When I was a high school teacher, I was very concerned with internal motivation:

I wanted my students to be internally motivated to agree to the choices I was giving them!

At the time, I didn’t see the irony. In fact, I saw myself as a progressive, compassionate teacher. A “cool” teacher. I placed my students’ interests first…as long as their interests fit with the choices I made for them, and could be measured according to the assessments I was forced to give.

Our students aren’t blind to this deception. The student who appears to the teacher as unmotivated, disruptive, unable to focus? That one is saying, “I will not be coerced to want what you want.”

And so, it is appropriate that the first key to unlocking your empathic intelligence takes this deception head on. For while the words “motivation and intention” appear rather benign and straight forward, they are actually subversive and revolutionary in the context of the dominant culture of learning and education. The question is not, “what are you being told to do?” The question is: “What is your motivation? What is your intention?”

The question is: what do you want, and why do you want it?

Because we are talking about empathy here, this question is not answered in the usual way. Empathy is about connection and relationship, and this question invites that connection with yourself. The way to hold this question is as a friend who asks and then patiently waits for an honest response.

Why are motivation & intention important? Two reasons.

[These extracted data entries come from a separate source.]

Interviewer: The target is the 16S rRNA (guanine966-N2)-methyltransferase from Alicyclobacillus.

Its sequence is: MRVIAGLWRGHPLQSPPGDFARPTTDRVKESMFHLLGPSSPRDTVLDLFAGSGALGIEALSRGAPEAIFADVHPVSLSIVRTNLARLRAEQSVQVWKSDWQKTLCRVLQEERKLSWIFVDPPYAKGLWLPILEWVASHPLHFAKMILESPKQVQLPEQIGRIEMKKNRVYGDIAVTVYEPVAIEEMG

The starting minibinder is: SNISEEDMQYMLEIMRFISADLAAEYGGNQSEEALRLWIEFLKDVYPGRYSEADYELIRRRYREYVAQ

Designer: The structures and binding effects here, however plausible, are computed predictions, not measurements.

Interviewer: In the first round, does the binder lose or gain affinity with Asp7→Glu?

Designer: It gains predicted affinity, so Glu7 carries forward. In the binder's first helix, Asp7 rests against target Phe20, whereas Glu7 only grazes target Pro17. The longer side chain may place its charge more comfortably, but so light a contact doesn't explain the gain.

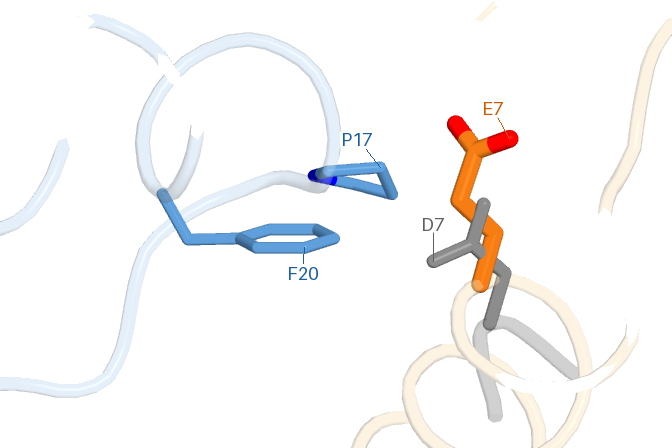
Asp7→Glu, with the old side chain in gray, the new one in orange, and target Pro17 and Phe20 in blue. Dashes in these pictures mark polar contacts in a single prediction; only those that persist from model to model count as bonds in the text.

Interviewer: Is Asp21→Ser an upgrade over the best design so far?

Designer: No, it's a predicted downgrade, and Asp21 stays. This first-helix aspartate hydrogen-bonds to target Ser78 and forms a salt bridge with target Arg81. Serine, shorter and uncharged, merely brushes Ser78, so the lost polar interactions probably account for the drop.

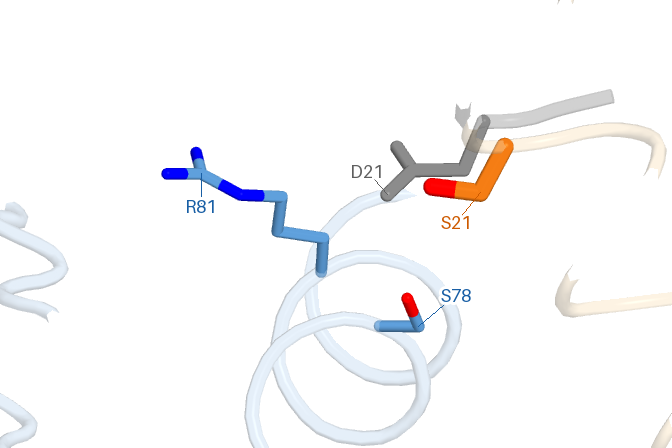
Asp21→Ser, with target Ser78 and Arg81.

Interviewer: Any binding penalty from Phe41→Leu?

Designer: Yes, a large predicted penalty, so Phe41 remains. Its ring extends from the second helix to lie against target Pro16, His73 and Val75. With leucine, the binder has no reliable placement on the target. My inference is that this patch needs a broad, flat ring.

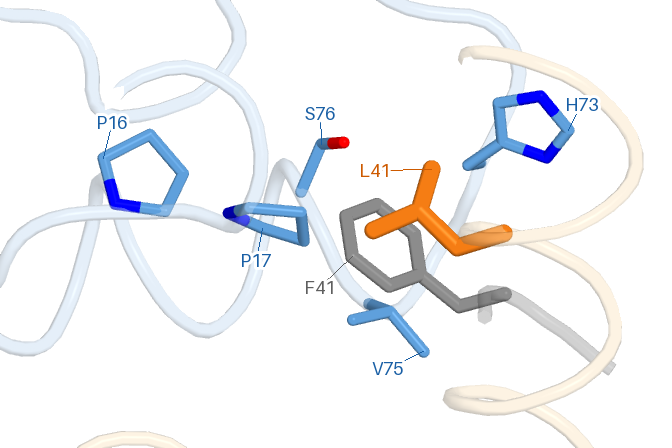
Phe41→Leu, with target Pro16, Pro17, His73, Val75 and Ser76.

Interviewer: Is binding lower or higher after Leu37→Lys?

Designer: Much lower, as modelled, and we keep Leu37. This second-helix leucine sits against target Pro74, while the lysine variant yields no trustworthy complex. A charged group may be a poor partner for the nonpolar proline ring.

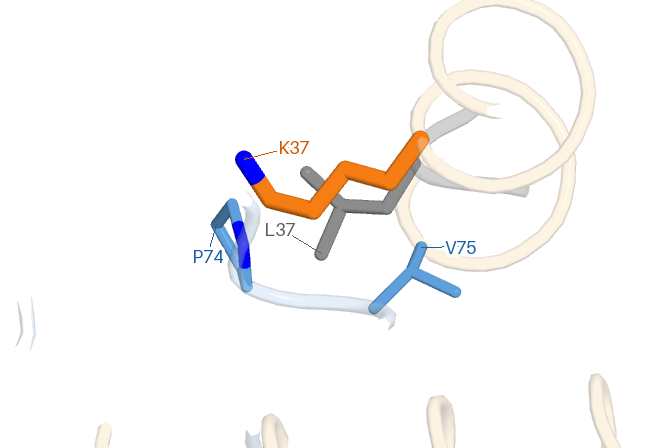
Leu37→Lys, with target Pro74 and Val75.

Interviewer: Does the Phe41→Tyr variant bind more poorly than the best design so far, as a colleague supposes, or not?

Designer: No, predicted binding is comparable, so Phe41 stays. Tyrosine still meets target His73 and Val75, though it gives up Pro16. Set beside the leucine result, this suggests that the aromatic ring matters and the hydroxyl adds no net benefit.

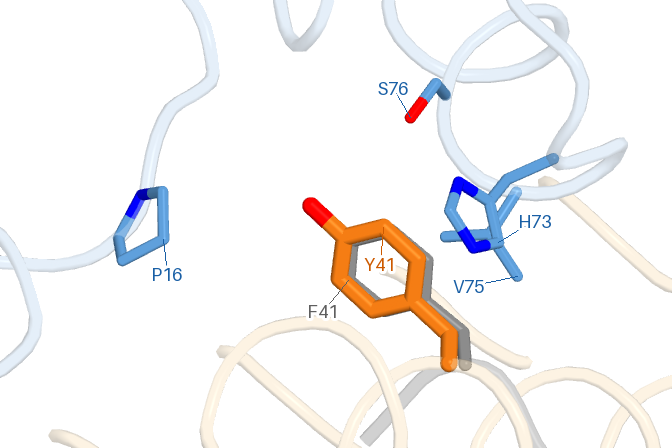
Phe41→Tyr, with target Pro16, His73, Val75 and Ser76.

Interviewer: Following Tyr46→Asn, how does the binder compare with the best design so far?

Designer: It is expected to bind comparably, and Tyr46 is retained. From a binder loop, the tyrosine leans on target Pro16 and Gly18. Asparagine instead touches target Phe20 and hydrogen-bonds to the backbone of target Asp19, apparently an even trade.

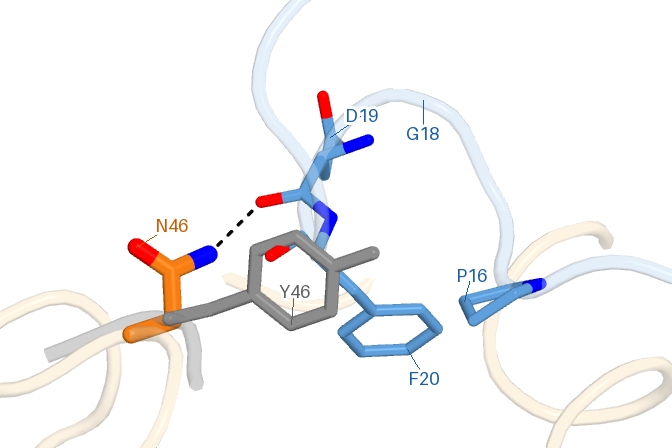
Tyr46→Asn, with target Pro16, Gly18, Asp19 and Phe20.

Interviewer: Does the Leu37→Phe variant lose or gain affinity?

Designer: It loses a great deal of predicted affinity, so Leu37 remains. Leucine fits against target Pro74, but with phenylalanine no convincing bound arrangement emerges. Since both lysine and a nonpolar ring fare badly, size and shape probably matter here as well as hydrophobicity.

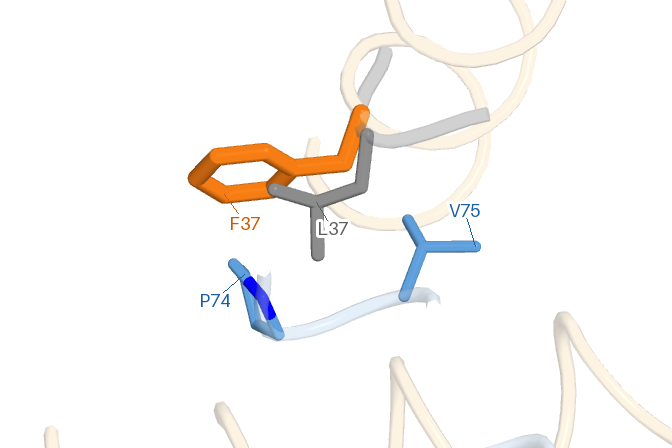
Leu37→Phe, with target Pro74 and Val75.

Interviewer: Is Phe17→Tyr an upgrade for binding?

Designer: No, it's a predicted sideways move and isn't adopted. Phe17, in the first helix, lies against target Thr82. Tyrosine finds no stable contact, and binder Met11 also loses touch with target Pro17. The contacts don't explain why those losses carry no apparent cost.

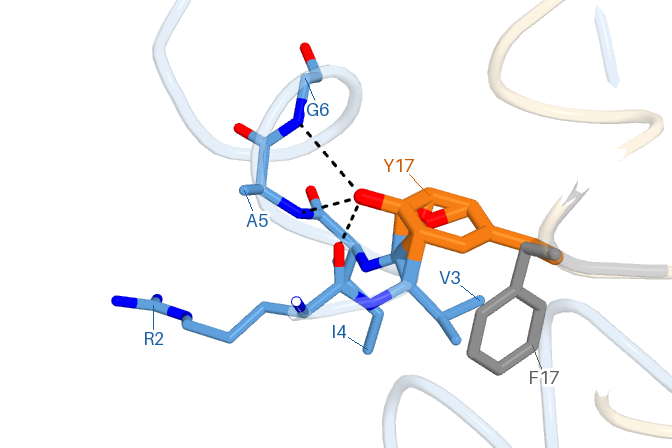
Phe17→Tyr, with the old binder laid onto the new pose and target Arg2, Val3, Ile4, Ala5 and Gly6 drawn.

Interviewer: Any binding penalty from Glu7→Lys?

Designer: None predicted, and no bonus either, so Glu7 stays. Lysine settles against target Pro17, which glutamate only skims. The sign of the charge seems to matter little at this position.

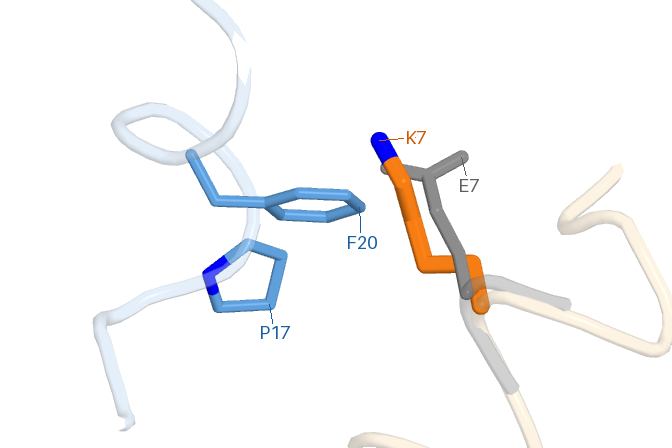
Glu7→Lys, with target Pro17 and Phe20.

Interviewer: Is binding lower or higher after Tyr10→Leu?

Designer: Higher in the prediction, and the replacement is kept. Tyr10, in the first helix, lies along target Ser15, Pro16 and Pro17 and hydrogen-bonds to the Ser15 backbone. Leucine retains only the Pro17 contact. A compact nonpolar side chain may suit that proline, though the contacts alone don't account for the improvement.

First: the act of asking and listening to this question is an act of empathy.

Second: the kind of empathic intelligence I teach requires that a person have awareness of their motivations and intentions. When you are empathically self-aware, you will naturally orient away from externally motivated actions and towards your internal “yes!”


Motivation & Intention Practice:

As you go through your day today, ask yourself: “In this moment, what is motivating me? In this moment, what is my intention?” Like a good friend, after you ask the question, be patient and allow an honest response to arise. It is helpful to ask it a few times, moving from a more surface response to one that is closer to the heart.

As you become aware of your motivations and intentions through the day, there is no need to change anything or to make different choices, simply become aware of your response to these questions.

Enjoy cultivating this awareness of yourself. This is the practice of empathy.